**Extracted records:**
--------------------------------

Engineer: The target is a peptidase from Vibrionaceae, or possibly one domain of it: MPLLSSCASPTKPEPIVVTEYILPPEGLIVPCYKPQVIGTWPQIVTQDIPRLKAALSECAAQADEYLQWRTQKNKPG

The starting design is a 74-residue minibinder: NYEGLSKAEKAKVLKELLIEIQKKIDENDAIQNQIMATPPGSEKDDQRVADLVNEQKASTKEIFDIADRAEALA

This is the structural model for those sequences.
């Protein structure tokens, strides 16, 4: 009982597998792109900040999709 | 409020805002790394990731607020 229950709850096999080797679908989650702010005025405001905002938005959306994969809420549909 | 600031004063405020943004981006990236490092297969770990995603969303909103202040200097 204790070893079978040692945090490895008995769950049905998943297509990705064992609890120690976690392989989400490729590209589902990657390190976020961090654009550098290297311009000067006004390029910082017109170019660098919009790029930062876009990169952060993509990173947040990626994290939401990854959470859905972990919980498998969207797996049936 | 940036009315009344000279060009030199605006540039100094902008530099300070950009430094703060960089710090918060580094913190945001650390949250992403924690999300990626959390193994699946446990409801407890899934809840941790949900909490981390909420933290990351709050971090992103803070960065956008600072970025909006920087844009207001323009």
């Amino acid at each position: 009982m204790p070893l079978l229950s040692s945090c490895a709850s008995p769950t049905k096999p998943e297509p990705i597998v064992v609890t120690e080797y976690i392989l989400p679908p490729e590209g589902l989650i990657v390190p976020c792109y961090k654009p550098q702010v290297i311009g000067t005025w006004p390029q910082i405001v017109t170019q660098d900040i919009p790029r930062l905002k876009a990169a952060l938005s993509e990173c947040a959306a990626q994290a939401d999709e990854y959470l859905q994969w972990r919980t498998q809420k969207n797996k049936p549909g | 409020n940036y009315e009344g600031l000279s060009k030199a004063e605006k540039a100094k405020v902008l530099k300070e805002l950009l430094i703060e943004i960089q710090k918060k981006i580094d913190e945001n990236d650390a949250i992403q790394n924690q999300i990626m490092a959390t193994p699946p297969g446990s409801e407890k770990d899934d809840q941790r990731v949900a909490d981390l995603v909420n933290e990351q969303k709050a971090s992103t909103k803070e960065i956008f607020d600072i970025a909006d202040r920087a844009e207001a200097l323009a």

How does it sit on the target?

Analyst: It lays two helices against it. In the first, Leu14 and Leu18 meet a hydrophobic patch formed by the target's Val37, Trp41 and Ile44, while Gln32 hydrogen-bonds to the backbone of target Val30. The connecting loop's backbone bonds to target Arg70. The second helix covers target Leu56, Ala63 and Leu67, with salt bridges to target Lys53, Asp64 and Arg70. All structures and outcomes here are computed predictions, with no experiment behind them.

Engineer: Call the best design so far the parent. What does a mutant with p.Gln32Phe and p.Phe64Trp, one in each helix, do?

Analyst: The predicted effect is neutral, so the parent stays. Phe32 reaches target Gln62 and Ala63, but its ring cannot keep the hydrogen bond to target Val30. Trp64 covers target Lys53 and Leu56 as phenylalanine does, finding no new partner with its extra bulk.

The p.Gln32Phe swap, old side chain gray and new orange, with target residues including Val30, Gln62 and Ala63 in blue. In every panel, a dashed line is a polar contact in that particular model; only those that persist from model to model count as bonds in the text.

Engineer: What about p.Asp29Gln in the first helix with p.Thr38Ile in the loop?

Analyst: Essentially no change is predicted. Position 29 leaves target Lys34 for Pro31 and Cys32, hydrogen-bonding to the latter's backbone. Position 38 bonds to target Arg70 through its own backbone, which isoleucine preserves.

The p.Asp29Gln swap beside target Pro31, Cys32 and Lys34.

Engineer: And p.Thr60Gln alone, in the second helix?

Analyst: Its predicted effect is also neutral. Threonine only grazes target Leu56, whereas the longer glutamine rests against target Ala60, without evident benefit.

--------------------------------

**WHAT IS NEEDED:** In the records above, find each line with the string "hydrogen" and list it.

**THE COMPLETED TASK:**
Analyst: It lays two helices against it. In the first, Leu14 and Leu18 meet a hydrophobic patch formed by the target's Val37, Trp41 and Ile44, while Gln32 hydrogen-bonds to the backbone of target Val30. The connecting loop's backbone bonds to target Arg70. The second helix covers target Leu56, Ala63 and Leu67, with salt bridges to target Lys53, Asp64 and Arg70. All structures and outcomes here are computed predictions, with no experiment behind them.
Analyst: The predicted effect is neutral, so the parent stays. Phe32 reaches target Gln62 and Ala63, but its ring cannot keep the hydrogen bond to target Val30. Trp64 covers target Lys53 and Leu56 as phenylalanine does, finding no new partner with its extra bulk.
Analyst: Essentially no change is predicted. Position 29 leaves target Lys34 for Pro31 and Cys32, hydrogen-bonding to the latter's backbone. Position 38 bonds to target Arg70 through its own backbone, which isoleucine preserves.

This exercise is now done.